Michael Jackson: One is the second Michael Jackson-based production in Cirque du Soleil's roster, after Michael Jackson: The Immortal World Tour. It was announced to the public and media on February 21, 2013.[1][2] In their continuing partnership with the Jackson estate, One evokes the entertainer's artistic style in several manners. The new production began previews on May 23, 2013 and the official world premiere was June 29, 2013 in Las Vegas, Nevada at the Mandalay Bay Resort and Casino.
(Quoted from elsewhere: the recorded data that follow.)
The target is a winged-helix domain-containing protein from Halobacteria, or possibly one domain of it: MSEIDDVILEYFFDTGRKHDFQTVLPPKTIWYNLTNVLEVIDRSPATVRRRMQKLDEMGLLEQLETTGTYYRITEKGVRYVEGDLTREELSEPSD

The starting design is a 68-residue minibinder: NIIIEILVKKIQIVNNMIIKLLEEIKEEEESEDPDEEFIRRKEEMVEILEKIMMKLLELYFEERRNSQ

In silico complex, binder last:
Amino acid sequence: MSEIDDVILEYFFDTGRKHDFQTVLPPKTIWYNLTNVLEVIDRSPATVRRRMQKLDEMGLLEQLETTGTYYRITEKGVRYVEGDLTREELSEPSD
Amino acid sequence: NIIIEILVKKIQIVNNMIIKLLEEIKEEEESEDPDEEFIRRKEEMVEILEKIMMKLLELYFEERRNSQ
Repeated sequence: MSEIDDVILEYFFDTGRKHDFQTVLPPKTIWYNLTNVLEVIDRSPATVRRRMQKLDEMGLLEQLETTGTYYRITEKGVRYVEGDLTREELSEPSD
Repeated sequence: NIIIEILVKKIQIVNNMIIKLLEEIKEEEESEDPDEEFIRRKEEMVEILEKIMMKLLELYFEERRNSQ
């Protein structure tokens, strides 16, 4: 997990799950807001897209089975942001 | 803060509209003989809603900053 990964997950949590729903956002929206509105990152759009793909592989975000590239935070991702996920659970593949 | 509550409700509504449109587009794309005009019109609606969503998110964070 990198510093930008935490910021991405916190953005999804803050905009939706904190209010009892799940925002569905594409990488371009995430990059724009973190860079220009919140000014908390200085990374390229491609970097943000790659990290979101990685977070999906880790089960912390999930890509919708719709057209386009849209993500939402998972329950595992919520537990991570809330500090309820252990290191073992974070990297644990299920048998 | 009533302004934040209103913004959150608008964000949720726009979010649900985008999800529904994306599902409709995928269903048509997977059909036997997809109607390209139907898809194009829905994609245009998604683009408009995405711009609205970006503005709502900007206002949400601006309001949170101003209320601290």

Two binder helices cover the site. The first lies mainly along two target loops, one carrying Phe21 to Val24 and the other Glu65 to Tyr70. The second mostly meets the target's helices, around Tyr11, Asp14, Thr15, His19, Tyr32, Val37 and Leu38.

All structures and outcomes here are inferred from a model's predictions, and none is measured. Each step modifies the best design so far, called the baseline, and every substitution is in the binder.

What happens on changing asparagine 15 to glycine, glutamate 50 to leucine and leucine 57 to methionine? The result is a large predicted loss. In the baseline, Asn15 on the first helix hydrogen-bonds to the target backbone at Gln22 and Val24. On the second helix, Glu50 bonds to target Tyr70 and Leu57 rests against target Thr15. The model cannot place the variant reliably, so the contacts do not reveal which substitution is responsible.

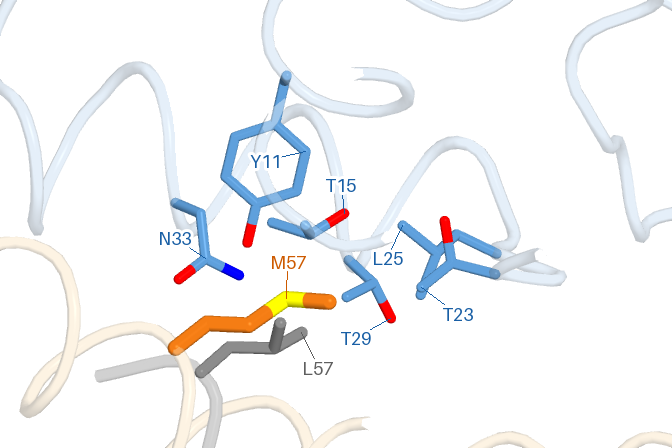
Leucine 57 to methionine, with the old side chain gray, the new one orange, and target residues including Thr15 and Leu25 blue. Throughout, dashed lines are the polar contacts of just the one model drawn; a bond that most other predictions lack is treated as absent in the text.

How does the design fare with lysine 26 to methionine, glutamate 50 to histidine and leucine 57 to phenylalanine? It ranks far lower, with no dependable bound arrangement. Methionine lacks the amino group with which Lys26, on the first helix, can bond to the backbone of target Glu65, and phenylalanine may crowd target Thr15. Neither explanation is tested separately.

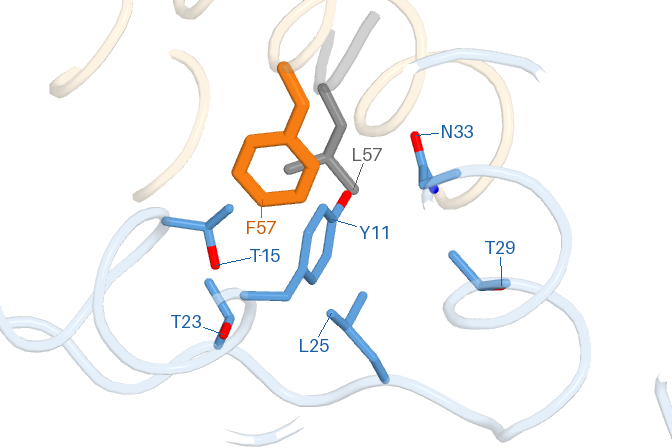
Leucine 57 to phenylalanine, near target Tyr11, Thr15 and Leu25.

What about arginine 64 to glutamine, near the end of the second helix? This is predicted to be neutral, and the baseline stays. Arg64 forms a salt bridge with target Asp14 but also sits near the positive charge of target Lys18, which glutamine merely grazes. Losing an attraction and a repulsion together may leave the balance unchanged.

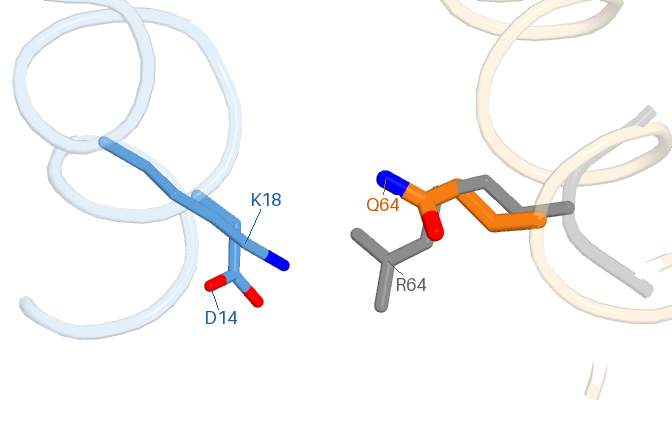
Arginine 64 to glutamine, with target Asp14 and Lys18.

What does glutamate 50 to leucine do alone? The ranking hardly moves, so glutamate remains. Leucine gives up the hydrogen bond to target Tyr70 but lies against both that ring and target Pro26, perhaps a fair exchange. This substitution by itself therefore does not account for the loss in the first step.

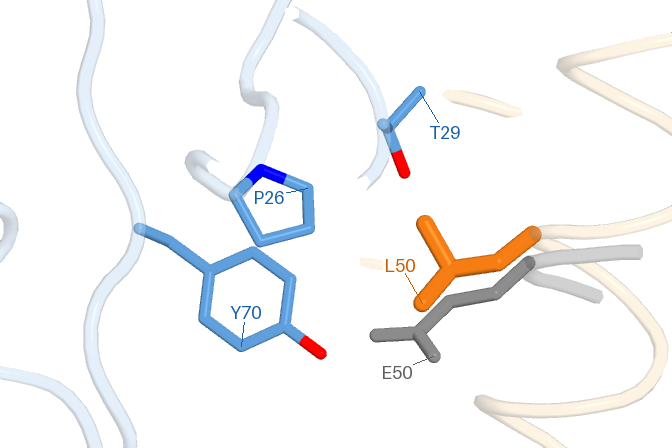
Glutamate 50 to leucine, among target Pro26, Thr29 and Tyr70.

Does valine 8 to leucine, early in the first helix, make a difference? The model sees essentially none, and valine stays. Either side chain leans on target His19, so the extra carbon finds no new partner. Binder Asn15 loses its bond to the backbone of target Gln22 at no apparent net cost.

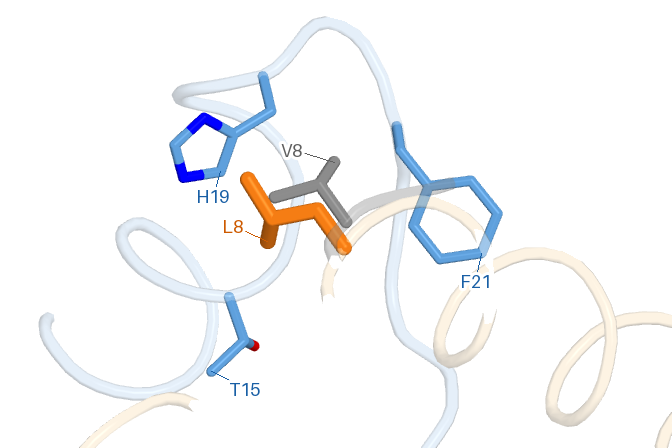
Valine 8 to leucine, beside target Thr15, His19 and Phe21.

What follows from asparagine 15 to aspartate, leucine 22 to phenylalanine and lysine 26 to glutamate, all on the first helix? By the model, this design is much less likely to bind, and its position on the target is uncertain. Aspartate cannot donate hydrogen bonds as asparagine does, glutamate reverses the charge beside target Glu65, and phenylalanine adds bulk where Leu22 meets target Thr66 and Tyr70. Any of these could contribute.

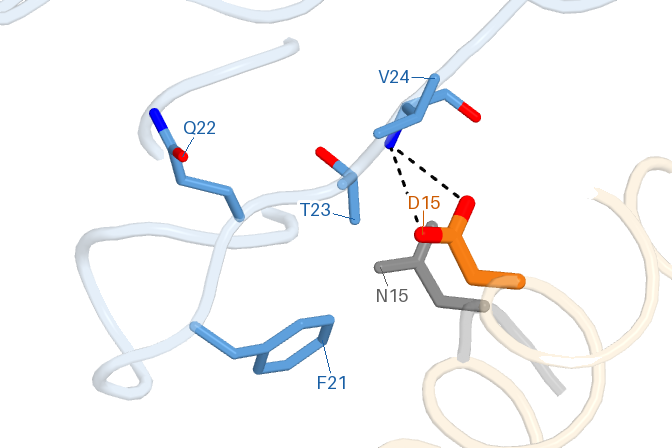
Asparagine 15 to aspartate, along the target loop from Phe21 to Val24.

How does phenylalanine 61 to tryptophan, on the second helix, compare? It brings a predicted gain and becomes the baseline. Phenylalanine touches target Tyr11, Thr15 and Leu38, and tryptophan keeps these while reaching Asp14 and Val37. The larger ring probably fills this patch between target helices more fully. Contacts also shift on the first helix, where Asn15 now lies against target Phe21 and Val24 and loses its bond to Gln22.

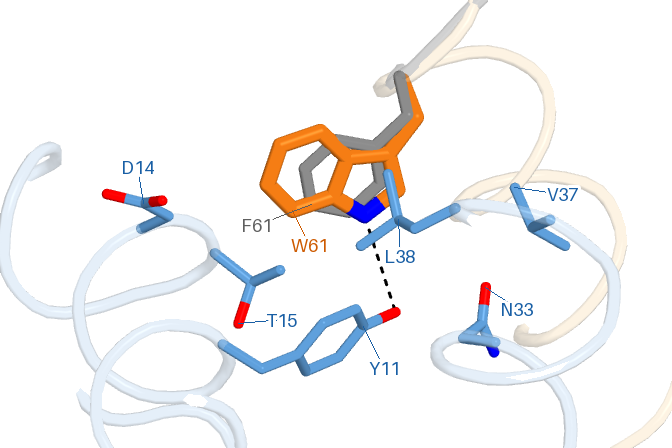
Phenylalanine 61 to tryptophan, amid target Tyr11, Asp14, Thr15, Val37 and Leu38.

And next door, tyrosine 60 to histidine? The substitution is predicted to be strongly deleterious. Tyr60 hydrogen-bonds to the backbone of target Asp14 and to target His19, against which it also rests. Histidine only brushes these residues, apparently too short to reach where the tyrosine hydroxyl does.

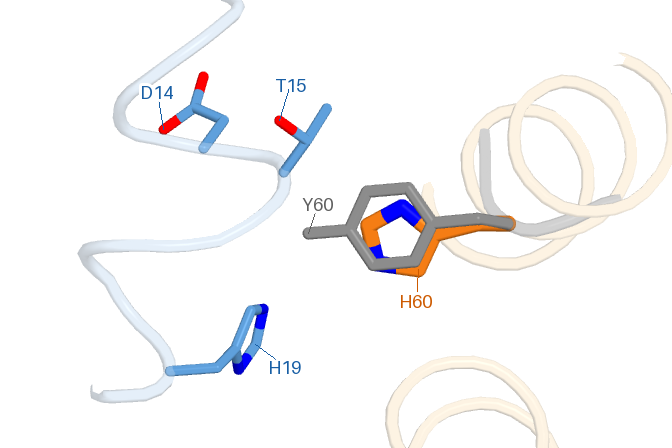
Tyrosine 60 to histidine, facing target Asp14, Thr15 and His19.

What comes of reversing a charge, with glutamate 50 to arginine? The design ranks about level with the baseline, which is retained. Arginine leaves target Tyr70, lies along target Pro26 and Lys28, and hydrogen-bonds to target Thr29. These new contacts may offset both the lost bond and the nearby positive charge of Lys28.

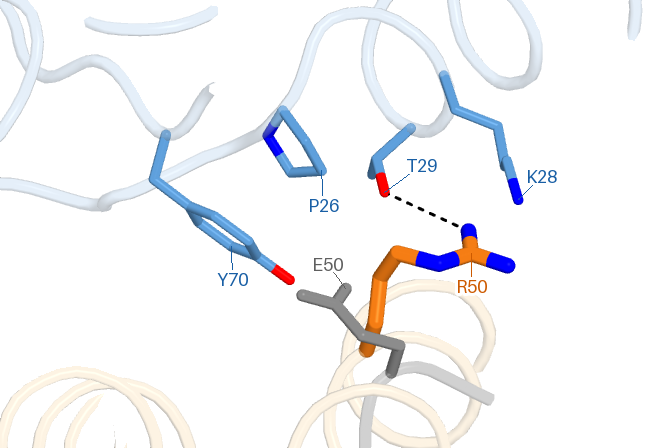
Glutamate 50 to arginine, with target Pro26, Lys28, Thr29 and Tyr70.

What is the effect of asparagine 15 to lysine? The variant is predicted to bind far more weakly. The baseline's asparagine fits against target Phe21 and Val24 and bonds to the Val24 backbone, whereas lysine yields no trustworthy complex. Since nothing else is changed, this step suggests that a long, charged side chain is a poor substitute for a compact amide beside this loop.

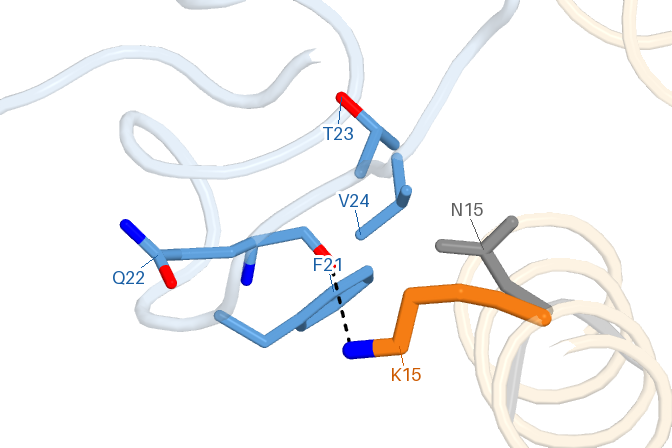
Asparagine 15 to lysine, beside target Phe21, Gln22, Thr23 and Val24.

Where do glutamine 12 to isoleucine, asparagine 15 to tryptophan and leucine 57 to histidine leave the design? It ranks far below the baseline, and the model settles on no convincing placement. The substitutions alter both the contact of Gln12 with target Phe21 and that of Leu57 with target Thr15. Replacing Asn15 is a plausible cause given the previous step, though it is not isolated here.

Like The Immortal World Tour, this production was also written and directed by Jamie King[3] "Sneak peek" videos were released on the internet revealing numbers of the production, including "2 Bad", "Stranger in Moscow", "Bad" and "Smooth Criminal".

In Michael Jackson ONE, Michael’s artistry and spirit are expressed through the vibrant energy of the cast of 63 dancers and performers, underscored by aerial performance, driving acrobatics, and vivid choreography that use the urban/hip hop idiom as a springboard for exploration.

ONE is a heartfelt tribute to the work, innovative spirit, and legacy of Michael Jackson – the King of Pop, the genius, the visionary, the One.[4]

The Show[edit]

The show's plot is centered around four "misfits" who set out on a journey into Michael Jackson's world and music. By journey's end, they personify Jackson's agility, courage, playfulness and love. These values are represented with his white gloves, white socks and black shoes, hat and sunglasses.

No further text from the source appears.